By the end of Meca’s sophomore year, she was began taking a trio of medications at the correct dosages. In her junior year she began to make major overall improvements, including on the soccer field and the basketball court. She was named captain of the varsity basketball team and most improved offensive player on her varsity soccer team. As a senior, she is in the top 20 of her class, has broken a basketball record hitting seven threes in a single game and most recently surpassed 40 three-point shots in a single season.

“It finally felt like we were getting our girl back. Camryn obtained her driver’s license, and began coming out of her shell with friends again as we finally had her cataplexy under control. She finally started talking about her future and her goals for after graduation, “said Meca.

Meca said she and her daughter know they want to pay it forward by bringing awareness to the added emotional and physical stress of trying to receive the right treatment when your condition isn’t one that gets a lot of recognition. In honor of Rare Disease Day, Camryn is on a mission to raise money to help fund research for others suffering with narcolepsy.

“We love to use it as a reminder of the struggles that families go through when trying to receive a diagnosis for a condition or a disease that might not be ‘mainstream,’” said Meca.

Meca said last year Camryn raised over $1,500 holding a bake sale and this year she wants to plans to out do herself.
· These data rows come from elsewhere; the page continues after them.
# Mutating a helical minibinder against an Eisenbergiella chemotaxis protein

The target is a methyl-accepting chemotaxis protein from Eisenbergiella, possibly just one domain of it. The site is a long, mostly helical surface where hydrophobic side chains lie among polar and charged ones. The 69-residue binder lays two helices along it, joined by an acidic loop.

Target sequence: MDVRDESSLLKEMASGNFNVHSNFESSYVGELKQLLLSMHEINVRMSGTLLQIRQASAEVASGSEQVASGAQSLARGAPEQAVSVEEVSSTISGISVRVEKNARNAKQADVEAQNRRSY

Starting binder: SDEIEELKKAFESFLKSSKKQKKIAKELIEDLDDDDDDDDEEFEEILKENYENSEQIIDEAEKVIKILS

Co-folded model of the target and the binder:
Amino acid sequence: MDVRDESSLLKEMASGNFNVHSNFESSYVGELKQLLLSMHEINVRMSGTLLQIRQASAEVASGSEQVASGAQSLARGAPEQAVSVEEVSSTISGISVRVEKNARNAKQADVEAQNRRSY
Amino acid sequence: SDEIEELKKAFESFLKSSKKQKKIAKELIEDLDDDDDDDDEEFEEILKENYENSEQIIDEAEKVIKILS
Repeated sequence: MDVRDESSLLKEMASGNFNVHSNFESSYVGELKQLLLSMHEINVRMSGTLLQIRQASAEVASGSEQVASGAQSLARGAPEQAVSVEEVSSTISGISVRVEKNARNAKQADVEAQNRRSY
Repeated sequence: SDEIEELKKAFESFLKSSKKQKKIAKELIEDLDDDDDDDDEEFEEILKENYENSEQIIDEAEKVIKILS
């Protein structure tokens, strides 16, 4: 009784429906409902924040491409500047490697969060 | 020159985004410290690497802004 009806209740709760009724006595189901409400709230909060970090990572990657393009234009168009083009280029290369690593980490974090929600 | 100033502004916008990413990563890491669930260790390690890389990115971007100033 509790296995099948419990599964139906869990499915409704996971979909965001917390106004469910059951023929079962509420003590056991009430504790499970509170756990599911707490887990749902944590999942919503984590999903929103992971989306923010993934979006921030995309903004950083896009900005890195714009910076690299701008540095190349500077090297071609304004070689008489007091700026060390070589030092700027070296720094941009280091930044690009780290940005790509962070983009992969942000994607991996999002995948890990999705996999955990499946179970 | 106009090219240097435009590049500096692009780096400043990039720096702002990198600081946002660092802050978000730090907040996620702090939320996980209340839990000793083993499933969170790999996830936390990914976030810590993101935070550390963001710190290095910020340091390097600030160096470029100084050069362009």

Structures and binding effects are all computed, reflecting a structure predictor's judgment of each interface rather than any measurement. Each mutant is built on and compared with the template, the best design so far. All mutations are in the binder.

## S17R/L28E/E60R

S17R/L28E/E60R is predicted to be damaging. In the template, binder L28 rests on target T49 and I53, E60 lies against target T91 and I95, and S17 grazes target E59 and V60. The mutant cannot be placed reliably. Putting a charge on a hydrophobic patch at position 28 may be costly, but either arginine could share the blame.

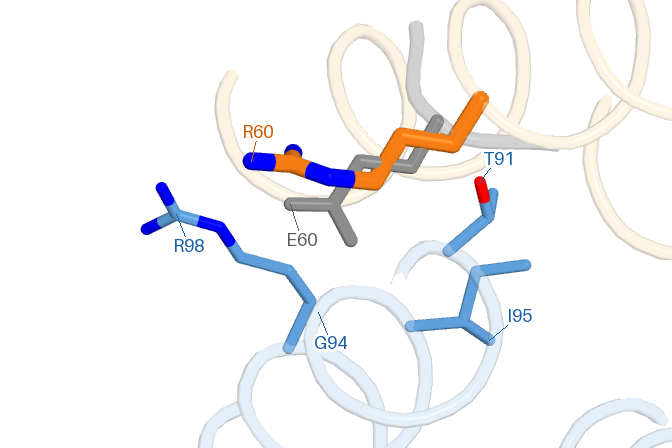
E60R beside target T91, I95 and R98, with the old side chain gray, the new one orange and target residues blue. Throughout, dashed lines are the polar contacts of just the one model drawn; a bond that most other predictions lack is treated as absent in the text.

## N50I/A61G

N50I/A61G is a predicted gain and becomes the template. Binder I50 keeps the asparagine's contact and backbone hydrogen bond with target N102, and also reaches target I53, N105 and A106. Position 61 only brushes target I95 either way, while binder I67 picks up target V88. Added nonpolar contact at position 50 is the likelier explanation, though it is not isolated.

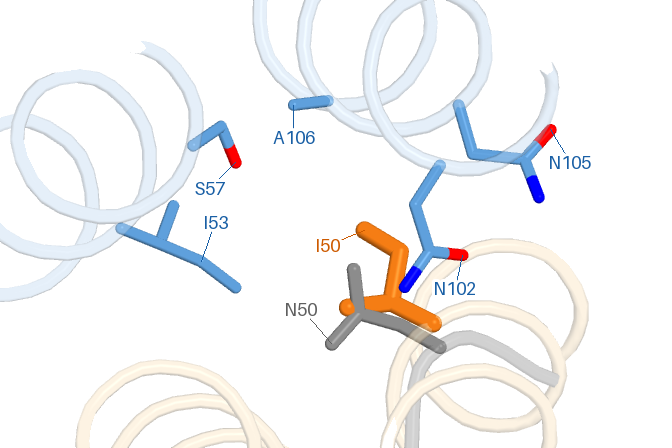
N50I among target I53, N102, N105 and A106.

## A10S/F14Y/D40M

Together they are heading up a fundraiser “Nickels for Narcolepsy,” a can and bottle drive to support the Stanford Center for Sleep Sciences and Medicine. Donations can be brought to Fuel and Food on Route 30 in Mayfield or the Country Feed Store on Route 30 in Amsterdam.

Camryn will be graduating from Mayfield June, with plans to attend Fulton-Montgomery Community College and eventually the College of Saint Rose, majoring in elementary education.

“It’s exciting to think that she is really trying to make a difference in this world. She is such a fighter and such an inspiration to all. She is a true living testament to the fact that you should never use your disability as an excuse. She tells us all the time that narcolepsy will not define her. Her father and I are her biggest fans and are so proud of all she’s accomplished. We can’t wait to see what the next chapter in her life brings, “said Meca.